Whether real or imagined, I felt a pressure to be Japanese.
New twist on an old identity issue
I was born and raised in a diverse Canadian city, where I was lucky to grow up without facing the discrimination that many other minorities encounter. But there were the occasional reminders of otherness; people who asked me where I was from, strangers who greeted me in the usual assortment of Asian language ‘hello’s – the sudden jabs of alienation that broke up the flow of daily life.
I became a real foreigner in Japan, but that was somewhat ironically accompanied by the experience of being, for the first time, part of the overwhelming racial majority.
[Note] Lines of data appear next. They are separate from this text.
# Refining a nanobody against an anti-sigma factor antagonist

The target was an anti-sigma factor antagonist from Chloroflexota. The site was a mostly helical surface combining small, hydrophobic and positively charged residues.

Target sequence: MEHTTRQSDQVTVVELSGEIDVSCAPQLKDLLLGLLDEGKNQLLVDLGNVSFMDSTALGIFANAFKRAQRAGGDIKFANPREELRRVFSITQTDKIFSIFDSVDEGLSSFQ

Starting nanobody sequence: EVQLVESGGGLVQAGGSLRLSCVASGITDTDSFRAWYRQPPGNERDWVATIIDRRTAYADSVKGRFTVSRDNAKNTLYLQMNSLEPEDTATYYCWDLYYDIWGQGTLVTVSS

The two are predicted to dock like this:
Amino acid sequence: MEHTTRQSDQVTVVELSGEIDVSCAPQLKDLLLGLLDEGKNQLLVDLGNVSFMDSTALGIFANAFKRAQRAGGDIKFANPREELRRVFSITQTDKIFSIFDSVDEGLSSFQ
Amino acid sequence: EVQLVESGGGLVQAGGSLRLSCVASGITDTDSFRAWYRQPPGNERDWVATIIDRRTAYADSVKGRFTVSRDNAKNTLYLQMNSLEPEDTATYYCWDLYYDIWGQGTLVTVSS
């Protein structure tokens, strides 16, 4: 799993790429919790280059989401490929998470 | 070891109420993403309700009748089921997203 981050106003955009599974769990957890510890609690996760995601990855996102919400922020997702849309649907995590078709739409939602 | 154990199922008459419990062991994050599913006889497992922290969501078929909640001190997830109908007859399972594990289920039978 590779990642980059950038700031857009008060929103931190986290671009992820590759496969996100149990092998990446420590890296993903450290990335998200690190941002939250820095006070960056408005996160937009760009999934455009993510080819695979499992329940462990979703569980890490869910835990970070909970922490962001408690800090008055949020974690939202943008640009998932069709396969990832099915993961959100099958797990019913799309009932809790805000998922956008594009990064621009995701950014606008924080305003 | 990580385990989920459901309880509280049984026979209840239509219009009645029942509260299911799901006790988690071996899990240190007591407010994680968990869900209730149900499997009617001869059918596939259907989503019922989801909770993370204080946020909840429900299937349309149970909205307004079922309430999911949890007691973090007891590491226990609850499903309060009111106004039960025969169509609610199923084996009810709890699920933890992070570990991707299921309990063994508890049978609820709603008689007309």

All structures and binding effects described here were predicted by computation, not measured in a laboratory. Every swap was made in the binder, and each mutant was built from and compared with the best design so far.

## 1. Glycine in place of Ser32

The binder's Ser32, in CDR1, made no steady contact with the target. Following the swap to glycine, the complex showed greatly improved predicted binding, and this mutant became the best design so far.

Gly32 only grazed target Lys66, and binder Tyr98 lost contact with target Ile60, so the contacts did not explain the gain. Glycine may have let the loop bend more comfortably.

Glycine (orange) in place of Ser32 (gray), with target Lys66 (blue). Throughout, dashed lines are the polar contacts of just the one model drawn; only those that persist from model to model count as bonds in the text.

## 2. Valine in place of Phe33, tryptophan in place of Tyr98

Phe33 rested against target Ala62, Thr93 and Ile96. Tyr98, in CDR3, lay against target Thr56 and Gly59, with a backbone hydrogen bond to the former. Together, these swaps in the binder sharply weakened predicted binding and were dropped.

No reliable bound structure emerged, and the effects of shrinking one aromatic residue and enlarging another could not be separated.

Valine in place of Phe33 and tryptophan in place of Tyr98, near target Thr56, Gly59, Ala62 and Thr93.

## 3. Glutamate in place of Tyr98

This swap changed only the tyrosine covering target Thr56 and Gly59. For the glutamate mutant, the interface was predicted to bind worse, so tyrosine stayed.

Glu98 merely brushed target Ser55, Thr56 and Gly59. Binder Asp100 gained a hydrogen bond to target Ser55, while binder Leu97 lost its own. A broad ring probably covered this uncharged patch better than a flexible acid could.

Japan is a society that values conformity. The pressure to blend in made me want to look and act like others. And gender roles are much more strictly defined and traditional than I was used to. In a wry twist of fate, so many of the traits that Japan reinforced in me – submissiveness, daintiness, quiet timidity, and a focus on appearances – were the same stereotypes of Asian women I’d fought to throw off back home.
As I shopped for makeup and spoke to everyone in a reserved manner, I felt like I was turning into a more passive version of myself. If I was blending in, it was only further and further into the background.
My misguided attempts to become more Japanese did little to help me gain a greater sense of belonging. It would take many more years to learn the language and unwritten rules that evaded me. I felt like a bit of a disappointment to the Japanese people around me who expected a more interesting gaijin. Meanwhile, I was still trying to mimic their behavior so I could fit in.
Coworkers praised the chopstick skills I was practically born with, and new acquaintances that learned of my nationality remarked with surprise that I looked Asian.
These things seem just as much a part of me as my first language and my nationality, and though I knew that people were just being friendly and meant no harm, such exchanges disoriented me, in the same way that a well-meaning man in Vancouver, who said arigatou after I held a door for him, made me feel for a moment like I wasn’t myself.
A place to be
Life in Japan may have been the first time I felt such a conspicuous pressure to conform but in truth I have been chasing cultural belonging for far longer than that.
It’s a story every minority knows well: the subtle push to imbibe the dominant culture, movies and books and music and whatever else.
I genuinely grew to love many of these things, but they couldn’t be found in my own house and didn’t reflect my face. The pressure is almost more internal than it is external; it’s fueled primarily by the hope of being accepted.
Living in Japan added a new dimension of complexity to my relationship with race and identity, but that in turn has helped me better understand my own identity as an Asian-Canadian woman. I’ve seen both here and there, and I’m sure it holds true everywhere else, that trying too hard to fit into a culture can only lead to feeling like an imposter.
When you embrace your own identity, you yourself will acknowledge that you belong. I hope that if I return to live in Japan one day, it will be with a much greater sense of confidence that I belong wherever it is I happen to be.